The investigators will also be determine the capability of the newly developed CMT Pediatric Scale (CMT Peds scale) and the Minimal Dataset to measure impairment and perform longitudinal measurements in patients with multiple forms of CMT over a five year window
The inherited peripheral neuropathies are often called Charcot Marie Tooth Disease (CMT), named after the three physician scientists who first described them. These are a heterogenous group of disorders caused by mutations in more than 50 different genes. The diseases cause weakness and loss of sensation in patients. There are no effective treatments for any forms of CMT. There is also limited information on the natural history of how any of the different types of CMT progress and limited outcome measures to measure impairment.
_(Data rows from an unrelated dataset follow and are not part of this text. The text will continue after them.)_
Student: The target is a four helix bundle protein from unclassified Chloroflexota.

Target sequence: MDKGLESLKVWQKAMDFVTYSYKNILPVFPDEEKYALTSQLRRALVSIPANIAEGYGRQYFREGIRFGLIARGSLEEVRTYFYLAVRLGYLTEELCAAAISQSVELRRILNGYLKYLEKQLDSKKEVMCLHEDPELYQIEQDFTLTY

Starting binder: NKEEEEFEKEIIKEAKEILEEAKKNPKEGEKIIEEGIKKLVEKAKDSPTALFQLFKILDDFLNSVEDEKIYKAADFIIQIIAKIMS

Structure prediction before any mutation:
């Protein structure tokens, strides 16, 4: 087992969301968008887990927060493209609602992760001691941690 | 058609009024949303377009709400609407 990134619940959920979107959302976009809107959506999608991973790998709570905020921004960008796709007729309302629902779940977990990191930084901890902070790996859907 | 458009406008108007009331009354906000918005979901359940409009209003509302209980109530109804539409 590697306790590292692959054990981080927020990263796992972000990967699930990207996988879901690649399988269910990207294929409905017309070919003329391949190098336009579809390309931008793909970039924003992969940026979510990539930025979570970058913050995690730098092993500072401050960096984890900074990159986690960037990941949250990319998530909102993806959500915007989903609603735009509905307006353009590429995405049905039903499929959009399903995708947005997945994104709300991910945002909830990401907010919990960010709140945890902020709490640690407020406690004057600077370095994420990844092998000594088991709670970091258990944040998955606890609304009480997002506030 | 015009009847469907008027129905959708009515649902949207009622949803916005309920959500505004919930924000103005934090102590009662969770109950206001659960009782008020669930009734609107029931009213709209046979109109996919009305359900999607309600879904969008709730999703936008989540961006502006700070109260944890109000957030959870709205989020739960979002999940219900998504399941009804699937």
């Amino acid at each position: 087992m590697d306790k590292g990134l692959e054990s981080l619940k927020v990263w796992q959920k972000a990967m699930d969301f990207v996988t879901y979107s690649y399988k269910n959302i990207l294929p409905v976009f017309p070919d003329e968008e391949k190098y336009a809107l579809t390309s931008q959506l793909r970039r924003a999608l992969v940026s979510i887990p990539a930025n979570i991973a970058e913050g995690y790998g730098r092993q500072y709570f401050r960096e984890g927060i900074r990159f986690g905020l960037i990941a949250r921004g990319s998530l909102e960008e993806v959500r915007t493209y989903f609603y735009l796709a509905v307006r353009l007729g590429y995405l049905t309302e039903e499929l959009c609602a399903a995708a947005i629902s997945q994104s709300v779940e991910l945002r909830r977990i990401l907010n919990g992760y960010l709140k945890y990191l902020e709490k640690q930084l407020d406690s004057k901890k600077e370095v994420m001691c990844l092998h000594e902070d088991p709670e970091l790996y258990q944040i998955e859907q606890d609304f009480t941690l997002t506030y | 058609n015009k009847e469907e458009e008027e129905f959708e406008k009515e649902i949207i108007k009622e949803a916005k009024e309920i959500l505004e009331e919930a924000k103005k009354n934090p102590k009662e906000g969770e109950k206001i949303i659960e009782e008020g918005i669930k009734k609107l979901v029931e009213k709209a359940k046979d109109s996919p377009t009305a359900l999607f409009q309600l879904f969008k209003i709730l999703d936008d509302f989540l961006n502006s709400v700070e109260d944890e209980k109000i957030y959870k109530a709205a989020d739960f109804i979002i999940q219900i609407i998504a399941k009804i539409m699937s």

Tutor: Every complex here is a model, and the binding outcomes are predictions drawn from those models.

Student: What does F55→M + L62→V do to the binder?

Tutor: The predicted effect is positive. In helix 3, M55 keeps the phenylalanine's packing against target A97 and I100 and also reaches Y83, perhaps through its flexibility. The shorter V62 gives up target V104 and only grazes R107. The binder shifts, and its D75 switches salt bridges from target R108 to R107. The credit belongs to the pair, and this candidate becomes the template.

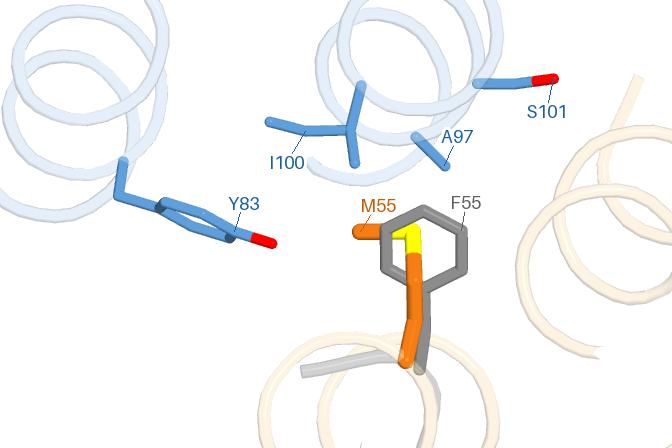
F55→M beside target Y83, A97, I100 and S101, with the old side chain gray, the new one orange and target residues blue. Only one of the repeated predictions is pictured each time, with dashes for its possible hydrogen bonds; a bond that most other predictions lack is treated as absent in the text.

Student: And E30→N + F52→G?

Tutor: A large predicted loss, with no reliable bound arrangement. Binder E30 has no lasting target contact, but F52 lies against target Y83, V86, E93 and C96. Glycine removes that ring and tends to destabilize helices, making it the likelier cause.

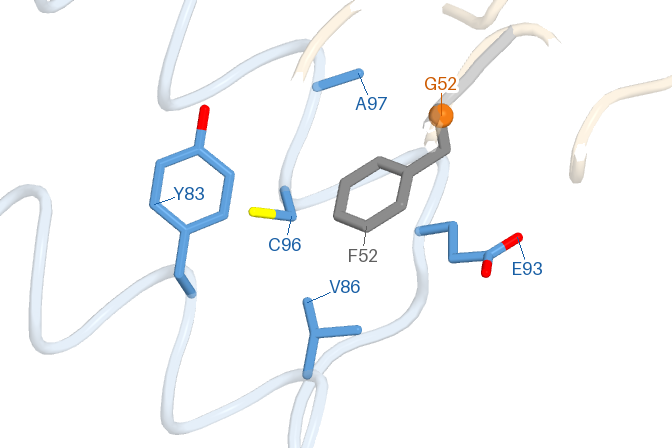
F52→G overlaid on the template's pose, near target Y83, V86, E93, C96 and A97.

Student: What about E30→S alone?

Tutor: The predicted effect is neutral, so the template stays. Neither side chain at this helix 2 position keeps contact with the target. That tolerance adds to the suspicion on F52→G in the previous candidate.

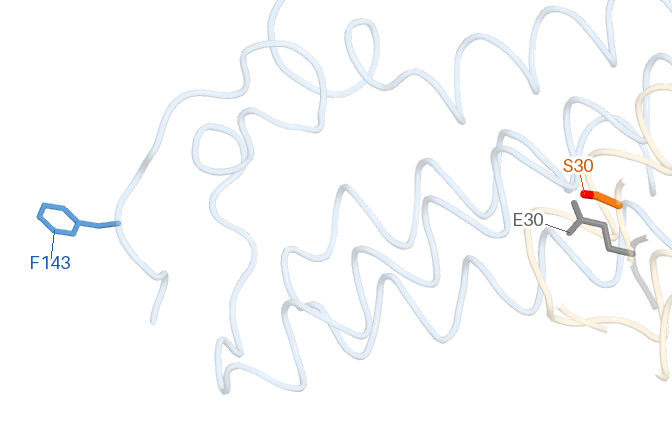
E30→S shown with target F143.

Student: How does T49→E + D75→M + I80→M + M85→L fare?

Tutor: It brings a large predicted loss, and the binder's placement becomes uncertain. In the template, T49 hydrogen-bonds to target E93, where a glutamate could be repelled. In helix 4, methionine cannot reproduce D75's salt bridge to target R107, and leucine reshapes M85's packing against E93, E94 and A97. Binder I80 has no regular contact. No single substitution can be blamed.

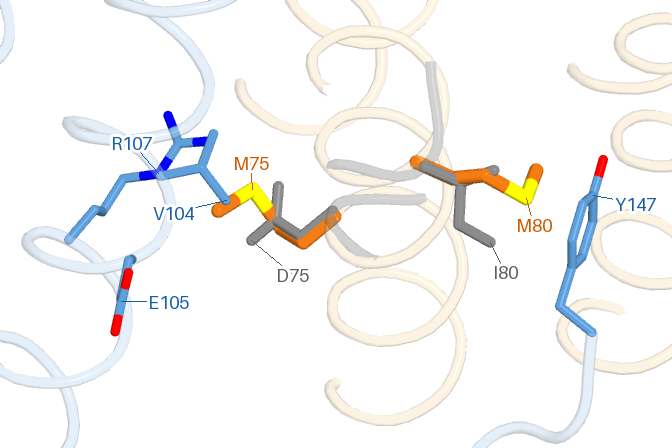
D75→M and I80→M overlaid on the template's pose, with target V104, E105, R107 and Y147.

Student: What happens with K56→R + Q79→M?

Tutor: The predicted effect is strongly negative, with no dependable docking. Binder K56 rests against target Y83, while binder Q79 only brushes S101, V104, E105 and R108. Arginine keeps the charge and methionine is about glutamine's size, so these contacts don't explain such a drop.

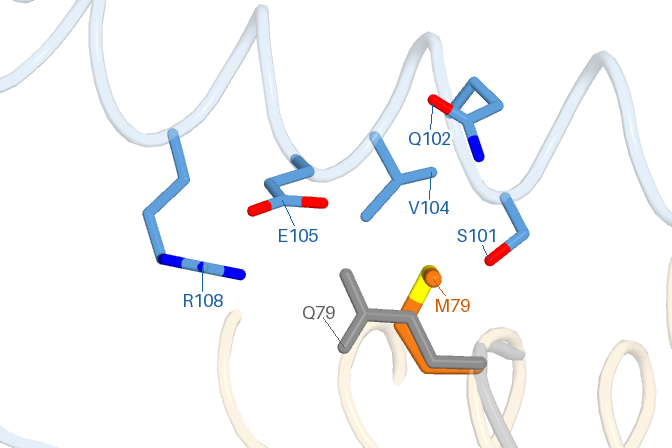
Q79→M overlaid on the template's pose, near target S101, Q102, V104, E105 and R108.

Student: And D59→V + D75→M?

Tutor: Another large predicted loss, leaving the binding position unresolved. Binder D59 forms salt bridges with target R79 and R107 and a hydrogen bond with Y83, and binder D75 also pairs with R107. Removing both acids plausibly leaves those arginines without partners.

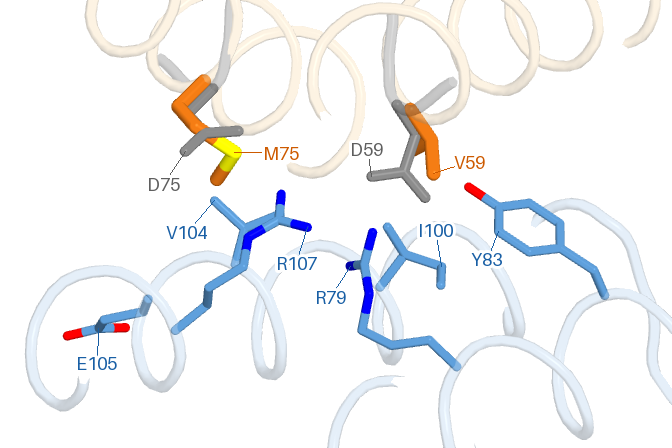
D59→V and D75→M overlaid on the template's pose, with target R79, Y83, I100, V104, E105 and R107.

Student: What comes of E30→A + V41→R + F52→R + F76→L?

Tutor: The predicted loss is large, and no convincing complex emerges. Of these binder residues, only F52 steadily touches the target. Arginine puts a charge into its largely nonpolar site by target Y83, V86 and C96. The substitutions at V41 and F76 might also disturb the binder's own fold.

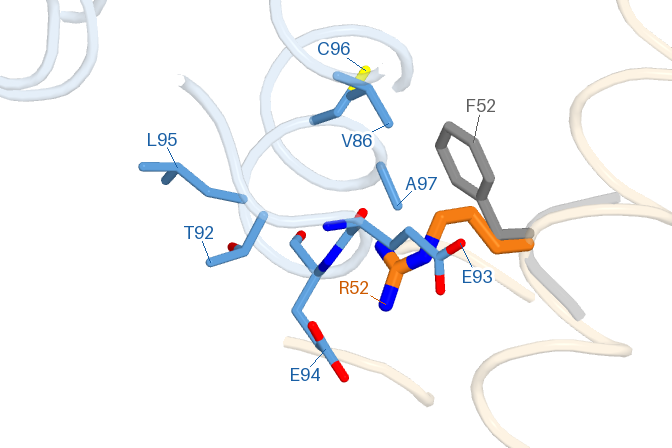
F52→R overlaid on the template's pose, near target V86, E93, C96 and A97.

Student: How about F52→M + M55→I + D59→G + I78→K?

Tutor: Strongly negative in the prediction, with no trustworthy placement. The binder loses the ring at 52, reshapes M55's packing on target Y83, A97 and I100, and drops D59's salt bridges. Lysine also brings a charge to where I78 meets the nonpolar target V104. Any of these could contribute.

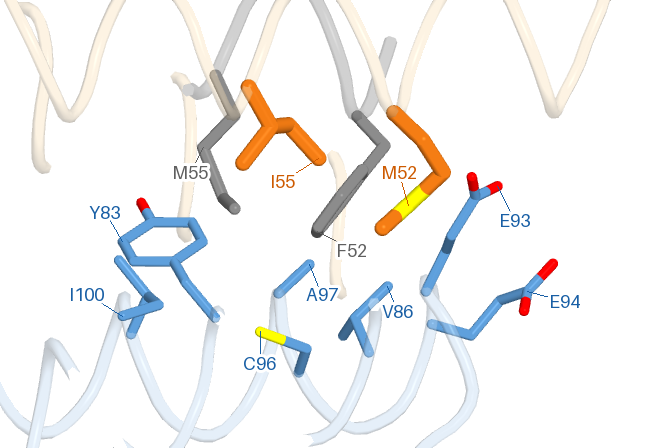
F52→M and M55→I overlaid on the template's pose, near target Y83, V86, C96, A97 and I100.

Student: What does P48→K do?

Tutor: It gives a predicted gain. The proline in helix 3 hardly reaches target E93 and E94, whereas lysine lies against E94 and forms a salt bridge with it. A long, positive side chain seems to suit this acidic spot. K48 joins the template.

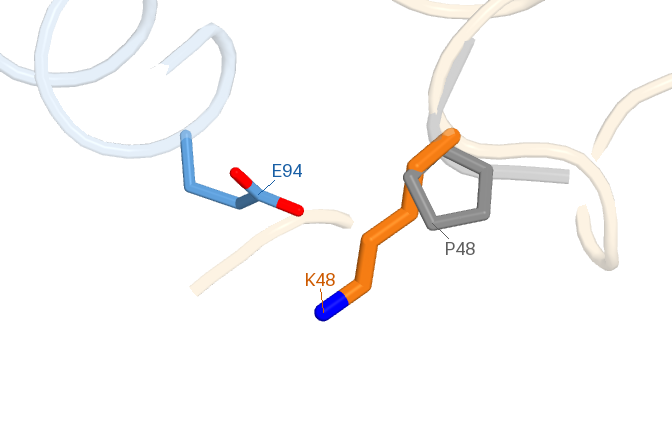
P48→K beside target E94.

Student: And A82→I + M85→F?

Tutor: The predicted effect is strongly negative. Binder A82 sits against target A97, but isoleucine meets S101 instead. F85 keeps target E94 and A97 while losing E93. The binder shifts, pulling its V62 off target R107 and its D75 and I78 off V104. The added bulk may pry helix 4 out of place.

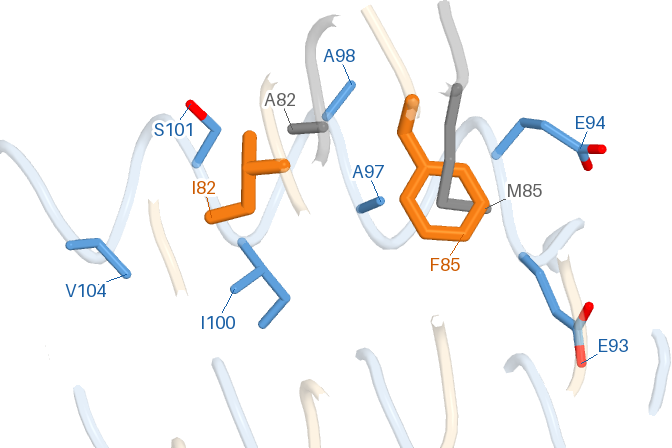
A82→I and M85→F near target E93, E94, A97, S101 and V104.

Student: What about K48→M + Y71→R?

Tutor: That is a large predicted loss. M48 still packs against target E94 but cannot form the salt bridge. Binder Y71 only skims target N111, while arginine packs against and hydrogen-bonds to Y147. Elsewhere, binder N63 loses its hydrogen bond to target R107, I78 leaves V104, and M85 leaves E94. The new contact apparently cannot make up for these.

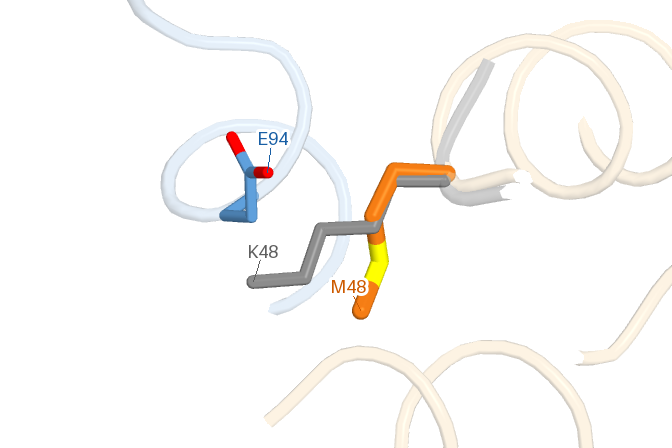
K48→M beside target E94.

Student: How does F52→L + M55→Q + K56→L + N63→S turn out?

The purpose of INC is to investigate the natural history of the different types of CMT, to identify genes that modify the severity of individual types of CMT, to develop and test outcome measures for children with CMT, to develop an interactive website for patients with CMT and to develop the knowledge needed to perform clinical trials in patients with CMT.
To do this, people who have, are suspected to have, or have a family history of an inherited neuropathy will take part in a full-day evaluation. These patients are being seen in order to receive a possible diagnosis of CMT and clinical care, but may also choose to participate in this research project. Most of the testing being performed would be done as part of the standard of care for diagnosing and treating a patient with an inherited neuropathy. Additional testing may be performed on certain subjects if applicable, but the majority of subjects who volunteer for this study are allowing us to use the clinical information obtained during their visit as coded data for natural history purposes and to develop outcome measures.